Prepare to reenter the bardo or something like it: George Saunders is releasing a new novel that takes place in another liminal zone between life and death. Vigil, which Random House will publish on January 27, 2026, follows the deathbed journey and moral accounting of oil company CEO K.J. Boone. He is ferried to the afterlife by Jill “Doll” Blaine, who has been ushering the newly dead to their next destination since her own demise in the ’70s. “As Boone races toward death, visitors (worldly and otherworldly, alive and dead) arrive, clamoring for a reckoning,” per the novel’s jacket copy.
Vigil and Lincoln in the Bardo, Saunders’s 2017 novel about the death of Abraham Lincoln’s young son, can be described as companion pieces, according to the author. “And there’s a third on the way (I think, I hope),” he said in an email to Vulture. “The afterlife in the two books are a little different — different rules apply — but I feel like I’m using ‘what comes next’ to understand with more precision what’s happening now.” The novel came to be because he found himself wondering “about that generation of climate-change deniers who, through obfuscation and spin, put progress on hold for 20 or 30 years, and are now old and passing away. I wondered whether such a person might, at the end of his life, feel inclined to repentance. If he had a chance to explain himself, would he try? Could he even do it?”
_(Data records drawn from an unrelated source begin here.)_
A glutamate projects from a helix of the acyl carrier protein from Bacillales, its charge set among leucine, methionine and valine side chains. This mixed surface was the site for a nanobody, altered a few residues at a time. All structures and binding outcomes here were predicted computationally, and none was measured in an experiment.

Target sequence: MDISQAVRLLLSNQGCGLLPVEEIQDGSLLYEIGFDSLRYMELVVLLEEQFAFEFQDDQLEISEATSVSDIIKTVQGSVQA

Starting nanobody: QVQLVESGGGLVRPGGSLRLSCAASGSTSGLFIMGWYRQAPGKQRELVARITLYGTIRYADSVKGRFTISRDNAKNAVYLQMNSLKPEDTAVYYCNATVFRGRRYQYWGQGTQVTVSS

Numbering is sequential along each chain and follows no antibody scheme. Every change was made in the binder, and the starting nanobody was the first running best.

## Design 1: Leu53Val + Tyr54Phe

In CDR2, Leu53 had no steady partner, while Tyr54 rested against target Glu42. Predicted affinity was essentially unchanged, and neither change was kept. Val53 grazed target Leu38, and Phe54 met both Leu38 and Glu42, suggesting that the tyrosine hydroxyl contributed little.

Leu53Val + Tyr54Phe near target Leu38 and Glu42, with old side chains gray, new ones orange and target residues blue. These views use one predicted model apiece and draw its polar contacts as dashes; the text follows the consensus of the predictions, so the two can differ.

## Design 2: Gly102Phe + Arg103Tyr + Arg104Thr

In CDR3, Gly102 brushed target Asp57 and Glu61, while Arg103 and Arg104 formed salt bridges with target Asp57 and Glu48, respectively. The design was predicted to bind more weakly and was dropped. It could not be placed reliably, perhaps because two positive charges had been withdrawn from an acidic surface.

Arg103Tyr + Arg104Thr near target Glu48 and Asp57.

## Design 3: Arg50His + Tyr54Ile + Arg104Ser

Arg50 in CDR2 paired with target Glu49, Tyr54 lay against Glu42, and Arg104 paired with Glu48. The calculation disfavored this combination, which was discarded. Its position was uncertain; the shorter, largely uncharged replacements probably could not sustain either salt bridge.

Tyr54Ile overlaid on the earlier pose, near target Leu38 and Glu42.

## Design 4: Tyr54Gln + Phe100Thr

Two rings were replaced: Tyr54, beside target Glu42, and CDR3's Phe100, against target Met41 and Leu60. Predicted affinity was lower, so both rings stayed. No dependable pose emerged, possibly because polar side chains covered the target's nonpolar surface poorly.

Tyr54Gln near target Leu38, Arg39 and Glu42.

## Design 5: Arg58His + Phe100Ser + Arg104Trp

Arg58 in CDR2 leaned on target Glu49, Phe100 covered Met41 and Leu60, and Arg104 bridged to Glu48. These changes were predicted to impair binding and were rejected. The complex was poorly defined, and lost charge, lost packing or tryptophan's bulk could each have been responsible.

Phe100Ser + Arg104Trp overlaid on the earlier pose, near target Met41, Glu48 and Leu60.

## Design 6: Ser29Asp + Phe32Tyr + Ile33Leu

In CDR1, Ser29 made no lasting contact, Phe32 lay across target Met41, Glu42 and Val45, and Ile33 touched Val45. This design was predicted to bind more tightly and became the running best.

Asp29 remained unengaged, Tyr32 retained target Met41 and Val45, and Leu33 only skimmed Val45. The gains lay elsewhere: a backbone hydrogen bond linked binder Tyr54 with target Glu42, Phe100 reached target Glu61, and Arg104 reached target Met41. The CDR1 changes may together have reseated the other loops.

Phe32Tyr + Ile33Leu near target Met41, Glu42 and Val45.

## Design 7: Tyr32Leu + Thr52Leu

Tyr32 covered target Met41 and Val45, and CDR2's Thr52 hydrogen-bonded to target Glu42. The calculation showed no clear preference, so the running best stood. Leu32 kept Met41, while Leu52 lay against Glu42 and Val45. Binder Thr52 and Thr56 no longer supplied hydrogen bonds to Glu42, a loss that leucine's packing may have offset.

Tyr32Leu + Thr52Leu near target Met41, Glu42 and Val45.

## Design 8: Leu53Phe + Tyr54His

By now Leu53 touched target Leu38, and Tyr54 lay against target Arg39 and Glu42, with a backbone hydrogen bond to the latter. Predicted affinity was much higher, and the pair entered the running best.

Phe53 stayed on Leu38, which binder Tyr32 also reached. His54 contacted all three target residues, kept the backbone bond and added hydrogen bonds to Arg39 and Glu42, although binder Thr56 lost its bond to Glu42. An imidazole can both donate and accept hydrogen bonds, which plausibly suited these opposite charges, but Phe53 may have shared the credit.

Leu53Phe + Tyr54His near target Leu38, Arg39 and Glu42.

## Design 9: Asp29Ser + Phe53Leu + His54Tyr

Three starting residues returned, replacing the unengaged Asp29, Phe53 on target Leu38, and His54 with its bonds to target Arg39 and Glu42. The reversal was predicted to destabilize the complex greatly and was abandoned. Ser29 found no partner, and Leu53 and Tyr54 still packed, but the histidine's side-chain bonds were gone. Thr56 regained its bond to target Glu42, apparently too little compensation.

The novel, he hopes, approaches a political topic without restricting itself to an expression of opinion. “It’s like Chekhov said — art doesn’t have to solve a problem, it just has to formulate it correctly,” Saunders says. “So instead of saying, ‘Here, world, here’s my fully formed opinion,’ you end up taking yourself on a little trip in the direction of more complexity, more ambiguity, a deeper understanding. In this sense, the product is even more political, because it’s charged, not only with opinion (possibly anger), but also with some sympathy.”
Saunders, a former MacArthur and Guggenheim fellow, winner of the Booker Prize, prolific Substacker, and best-selling favorite of Barack Obama and Dua Lipa, has published many books, including short-story collections, novellas, and one children’s picture book; this will be his 13th. And he did it without his writing shed.